→ EXERCISE DESCRIPTION
Among these entries, how many lines contain "reached"? Say the number and nothing else.

→ EXCERPTED DATA

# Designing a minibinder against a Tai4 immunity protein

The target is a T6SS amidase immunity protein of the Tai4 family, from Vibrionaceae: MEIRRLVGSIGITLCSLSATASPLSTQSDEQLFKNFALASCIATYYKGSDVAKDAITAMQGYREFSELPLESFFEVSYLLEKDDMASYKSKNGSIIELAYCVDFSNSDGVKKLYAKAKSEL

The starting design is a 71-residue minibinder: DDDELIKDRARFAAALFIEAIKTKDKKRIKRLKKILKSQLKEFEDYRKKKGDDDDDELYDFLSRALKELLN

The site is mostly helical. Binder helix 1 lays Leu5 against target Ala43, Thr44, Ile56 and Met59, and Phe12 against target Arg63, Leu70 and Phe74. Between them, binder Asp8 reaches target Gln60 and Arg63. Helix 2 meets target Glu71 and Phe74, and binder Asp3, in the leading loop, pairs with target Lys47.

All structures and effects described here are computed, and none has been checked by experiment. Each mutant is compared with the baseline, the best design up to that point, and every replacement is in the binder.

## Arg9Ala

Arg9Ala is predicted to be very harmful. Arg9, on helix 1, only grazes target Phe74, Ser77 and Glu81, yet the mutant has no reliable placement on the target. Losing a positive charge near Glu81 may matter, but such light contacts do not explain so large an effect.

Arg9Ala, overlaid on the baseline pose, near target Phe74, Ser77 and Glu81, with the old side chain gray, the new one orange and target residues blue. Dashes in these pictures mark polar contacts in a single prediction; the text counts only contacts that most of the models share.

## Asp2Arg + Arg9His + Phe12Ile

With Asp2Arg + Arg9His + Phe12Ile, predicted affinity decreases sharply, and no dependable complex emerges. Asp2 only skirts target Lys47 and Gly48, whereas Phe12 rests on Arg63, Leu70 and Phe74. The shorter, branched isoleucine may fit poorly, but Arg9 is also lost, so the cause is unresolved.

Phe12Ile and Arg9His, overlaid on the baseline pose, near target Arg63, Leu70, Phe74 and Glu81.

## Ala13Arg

* * *

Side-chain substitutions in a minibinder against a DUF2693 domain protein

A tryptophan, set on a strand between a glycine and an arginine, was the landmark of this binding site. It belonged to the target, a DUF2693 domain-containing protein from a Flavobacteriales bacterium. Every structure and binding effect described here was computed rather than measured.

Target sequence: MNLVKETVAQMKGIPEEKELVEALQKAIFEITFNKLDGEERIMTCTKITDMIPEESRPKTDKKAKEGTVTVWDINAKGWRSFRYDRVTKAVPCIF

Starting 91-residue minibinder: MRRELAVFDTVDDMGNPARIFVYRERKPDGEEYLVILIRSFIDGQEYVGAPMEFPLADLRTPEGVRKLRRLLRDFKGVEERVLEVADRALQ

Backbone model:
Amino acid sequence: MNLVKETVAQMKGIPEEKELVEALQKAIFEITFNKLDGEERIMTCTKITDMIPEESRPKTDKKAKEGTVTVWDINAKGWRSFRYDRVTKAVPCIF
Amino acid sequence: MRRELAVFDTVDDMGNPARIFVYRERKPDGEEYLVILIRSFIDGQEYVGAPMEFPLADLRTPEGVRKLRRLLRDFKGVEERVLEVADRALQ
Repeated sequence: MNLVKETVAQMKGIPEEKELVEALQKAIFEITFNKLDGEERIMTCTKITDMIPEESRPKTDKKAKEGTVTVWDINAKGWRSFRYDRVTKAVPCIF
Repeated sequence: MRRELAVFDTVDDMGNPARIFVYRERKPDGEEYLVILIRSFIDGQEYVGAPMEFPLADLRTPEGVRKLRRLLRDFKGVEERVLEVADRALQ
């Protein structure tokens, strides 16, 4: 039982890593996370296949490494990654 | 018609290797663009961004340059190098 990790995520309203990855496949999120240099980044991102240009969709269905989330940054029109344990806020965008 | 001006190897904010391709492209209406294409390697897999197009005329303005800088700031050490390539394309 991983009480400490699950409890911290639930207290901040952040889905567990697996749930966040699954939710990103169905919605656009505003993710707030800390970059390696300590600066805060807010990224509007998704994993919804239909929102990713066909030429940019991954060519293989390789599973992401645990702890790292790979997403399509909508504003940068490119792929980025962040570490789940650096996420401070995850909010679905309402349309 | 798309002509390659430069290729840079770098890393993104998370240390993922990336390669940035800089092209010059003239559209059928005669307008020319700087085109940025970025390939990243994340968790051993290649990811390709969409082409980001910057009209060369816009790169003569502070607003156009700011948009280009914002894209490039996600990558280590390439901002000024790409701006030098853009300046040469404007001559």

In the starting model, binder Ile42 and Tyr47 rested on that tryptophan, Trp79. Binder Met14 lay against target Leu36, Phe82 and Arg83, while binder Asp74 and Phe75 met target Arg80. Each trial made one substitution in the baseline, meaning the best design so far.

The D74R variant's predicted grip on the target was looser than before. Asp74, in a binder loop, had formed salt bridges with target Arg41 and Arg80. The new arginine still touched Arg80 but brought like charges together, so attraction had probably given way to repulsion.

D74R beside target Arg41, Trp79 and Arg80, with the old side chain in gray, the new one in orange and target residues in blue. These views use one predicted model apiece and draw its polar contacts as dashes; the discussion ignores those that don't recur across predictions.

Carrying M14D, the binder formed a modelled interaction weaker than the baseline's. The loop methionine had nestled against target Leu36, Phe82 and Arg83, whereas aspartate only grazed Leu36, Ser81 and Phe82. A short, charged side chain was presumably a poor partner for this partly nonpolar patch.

* * *

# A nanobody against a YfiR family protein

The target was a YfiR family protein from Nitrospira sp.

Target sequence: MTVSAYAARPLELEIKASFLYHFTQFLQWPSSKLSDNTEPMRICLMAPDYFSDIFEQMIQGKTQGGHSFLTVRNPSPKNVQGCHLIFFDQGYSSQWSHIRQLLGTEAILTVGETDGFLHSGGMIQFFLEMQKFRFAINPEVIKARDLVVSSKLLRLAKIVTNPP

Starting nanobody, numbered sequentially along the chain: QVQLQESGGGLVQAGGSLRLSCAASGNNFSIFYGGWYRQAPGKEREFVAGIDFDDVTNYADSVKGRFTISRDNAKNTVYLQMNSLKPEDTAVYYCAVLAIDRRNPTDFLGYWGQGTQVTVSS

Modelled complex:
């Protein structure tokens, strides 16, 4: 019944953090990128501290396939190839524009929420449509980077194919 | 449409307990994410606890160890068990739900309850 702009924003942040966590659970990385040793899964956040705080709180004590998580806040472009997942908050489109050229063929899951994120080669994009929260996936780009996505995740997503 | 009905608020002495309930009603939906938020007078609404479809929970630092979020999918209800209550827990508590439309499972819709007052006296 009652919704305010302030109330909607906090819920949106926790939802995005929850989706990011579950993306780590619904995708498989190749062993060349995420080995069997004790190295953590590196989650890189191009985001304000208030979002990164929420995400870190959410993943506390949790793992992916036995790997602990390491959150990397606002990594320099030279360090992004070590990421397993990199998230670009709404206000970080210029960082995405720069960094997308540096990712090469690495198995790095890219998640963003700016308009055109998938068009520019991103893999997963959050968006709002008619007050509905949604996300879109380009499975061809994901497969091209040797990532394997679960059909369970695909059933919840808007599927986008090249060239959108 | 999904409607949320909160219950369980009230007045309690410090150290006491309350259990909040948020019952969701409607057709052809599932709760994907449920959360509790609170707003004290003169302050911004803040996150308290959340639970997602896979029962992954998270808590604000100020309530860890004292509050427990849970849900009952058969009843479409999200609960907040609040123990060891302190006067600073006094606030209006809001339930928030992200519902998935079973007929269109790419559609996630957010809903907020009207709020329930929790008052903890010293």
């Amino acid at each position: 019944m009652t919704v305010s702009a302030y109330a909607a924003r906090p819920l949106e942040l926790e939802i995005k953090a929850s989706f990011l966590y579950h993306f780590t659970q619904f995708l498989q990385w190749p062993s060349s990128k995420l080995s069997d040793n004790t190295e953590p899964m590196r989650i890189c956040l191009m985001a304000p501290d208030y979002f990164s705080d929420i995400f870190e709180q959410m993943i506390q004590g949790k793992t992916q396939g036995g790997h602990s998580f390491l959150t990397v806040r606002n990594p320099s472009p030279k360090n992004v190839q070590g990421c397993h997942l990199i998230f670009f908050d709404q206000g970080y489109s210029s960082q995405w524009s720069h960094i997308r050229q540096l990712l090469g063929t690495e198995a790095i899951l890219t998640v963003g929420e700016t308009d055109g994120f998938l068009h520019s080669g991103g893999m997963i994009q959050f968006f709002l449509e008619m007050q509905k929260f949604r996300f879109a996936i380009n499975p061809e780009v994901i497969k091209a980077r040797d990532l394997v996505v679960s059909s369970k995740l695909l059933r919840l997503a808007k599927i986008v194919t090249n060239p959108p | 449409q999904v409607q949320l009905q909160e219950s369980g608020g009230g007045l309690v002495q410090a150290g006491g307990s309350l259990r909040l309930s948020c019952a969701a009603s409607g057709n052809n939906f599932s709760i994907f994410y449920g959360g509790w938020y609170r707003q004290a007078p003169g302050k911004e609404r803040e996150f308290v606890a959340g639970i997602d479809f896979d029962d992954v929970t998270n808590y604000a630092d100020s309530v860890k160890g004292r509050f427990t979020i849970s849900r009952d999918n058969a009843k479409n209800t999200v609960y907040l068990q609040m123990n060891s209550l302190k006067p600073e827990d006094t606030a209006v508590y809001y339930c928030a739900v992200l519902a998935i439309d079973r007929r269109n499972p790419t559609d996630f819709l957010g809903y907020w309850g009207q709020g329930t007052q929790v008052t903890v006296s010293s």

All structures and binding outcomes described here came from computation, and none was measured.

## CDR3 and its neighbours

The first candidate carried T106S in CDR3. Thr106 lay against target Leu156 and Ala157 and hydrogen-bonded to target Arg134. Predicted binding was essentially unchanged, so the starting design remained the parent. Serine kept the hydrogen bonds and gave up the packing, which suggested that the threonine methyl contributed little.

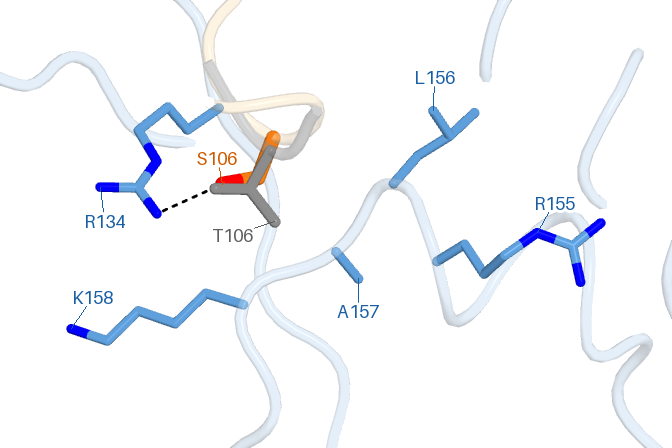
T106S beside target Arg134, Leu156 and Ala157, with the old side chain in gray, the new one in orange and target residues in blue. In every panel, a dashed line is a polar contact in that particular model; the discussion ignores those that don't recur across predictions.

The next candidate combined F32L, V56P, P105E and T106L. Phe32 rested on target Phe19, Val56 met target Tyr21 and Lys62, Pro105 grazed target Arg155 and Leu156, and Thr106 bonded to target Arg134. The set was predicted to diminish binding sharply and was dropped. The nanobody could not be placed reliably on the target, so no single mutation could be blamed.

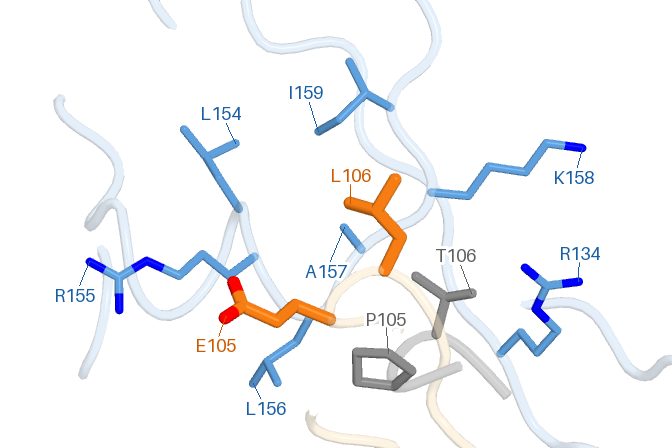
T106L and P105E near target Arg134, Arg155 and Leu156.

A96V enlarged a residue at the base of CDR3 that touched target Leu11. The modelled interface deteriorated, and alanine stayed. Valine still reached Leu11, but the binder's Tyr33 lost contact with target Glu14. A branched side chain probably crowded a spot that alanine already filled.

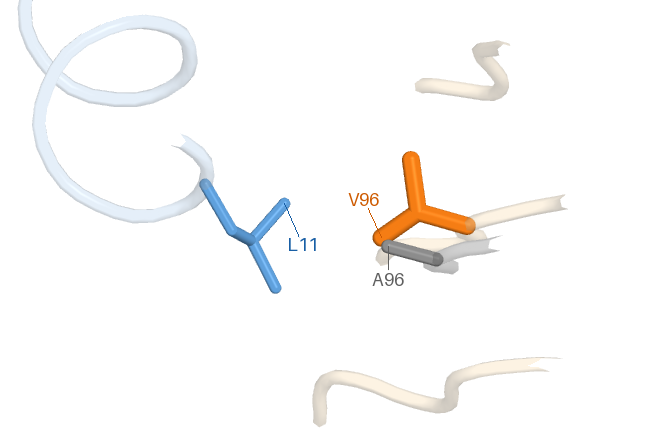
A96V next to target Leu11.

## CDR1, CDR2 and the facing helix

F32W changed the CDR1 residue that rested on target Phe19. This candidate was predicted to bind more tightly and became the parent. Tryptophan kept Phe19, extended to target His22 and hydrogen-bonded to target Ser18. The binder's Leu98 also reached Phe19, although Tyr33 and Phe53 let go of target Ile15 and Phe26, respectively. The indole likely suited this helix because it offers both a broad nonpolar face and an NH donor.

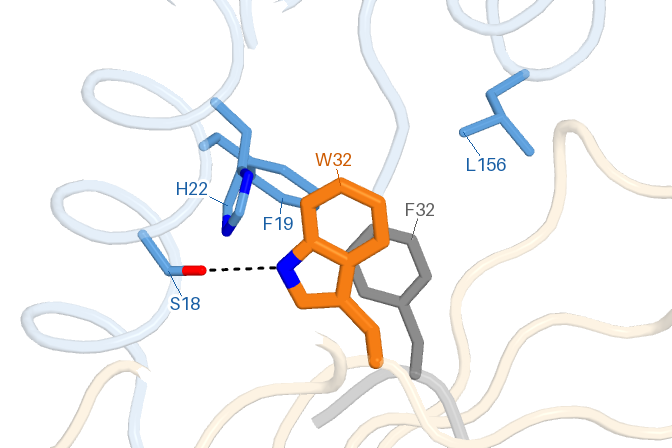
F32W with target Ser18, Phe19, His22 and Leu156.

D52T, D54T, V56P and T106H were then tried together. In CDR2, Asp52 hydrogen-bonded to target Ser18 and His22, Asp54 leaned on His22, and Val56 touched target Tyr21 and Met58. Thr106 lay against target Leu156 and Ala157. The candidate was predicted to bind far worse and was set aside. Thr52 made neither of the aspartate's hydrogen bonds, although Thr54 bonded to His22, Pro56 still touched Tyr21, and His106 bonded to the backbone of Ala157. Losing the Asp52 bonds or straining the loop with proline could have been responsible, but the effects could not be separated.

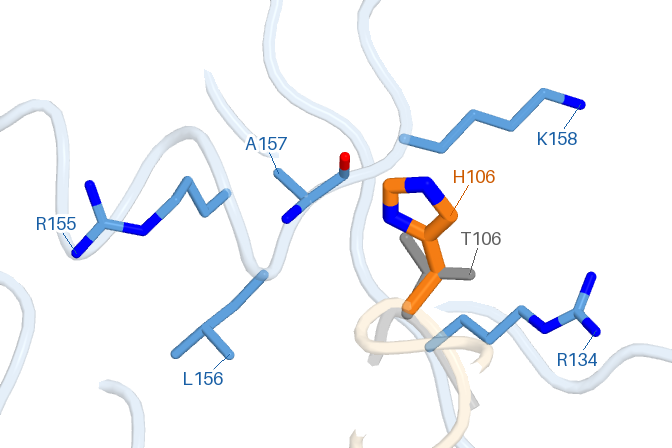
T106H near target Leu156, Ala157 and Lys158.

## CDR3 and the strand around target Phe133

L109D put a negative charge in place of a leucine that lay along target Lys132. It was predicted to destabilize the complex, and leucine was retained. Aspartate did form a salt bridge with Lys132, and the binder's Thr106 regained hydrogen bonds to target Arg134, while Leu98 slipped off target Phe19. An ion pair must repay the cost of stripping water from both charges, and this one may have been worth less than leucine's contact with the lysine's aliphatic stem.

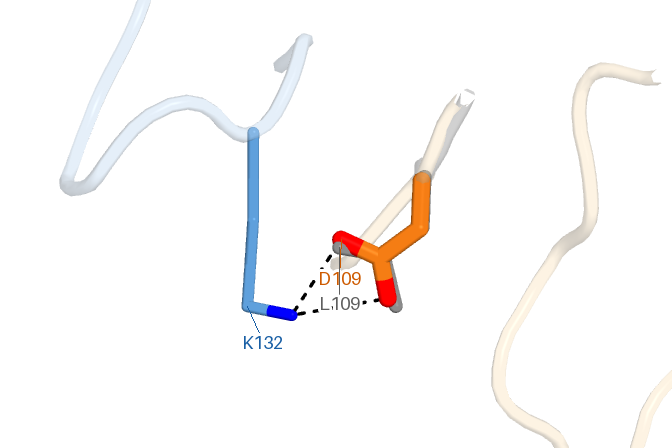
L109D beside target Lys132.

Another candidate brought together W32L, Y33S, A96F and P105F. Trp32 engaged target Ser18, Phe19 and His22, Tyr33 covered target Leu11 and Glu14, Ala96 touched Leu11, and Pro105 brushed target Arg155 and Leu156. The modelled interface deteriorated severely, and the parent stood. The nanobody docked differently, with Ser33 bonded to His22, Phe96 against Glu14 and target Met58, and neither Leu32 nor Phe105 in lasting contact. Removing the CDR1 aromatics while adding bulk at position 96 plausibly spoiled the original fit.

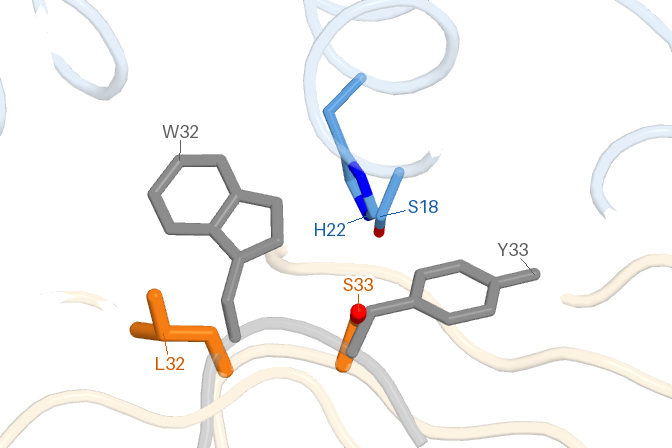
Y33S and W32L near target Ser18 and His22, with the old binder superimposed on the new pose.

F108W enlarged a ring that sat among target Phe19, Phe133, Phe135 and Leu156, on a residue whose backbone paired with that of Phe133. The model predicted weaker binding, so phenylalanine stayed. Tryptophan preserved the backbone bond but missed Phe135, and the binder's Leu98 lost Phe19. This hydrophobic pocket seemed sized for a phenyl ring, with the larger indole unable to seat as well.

→ WRITTEN RESPONSE
2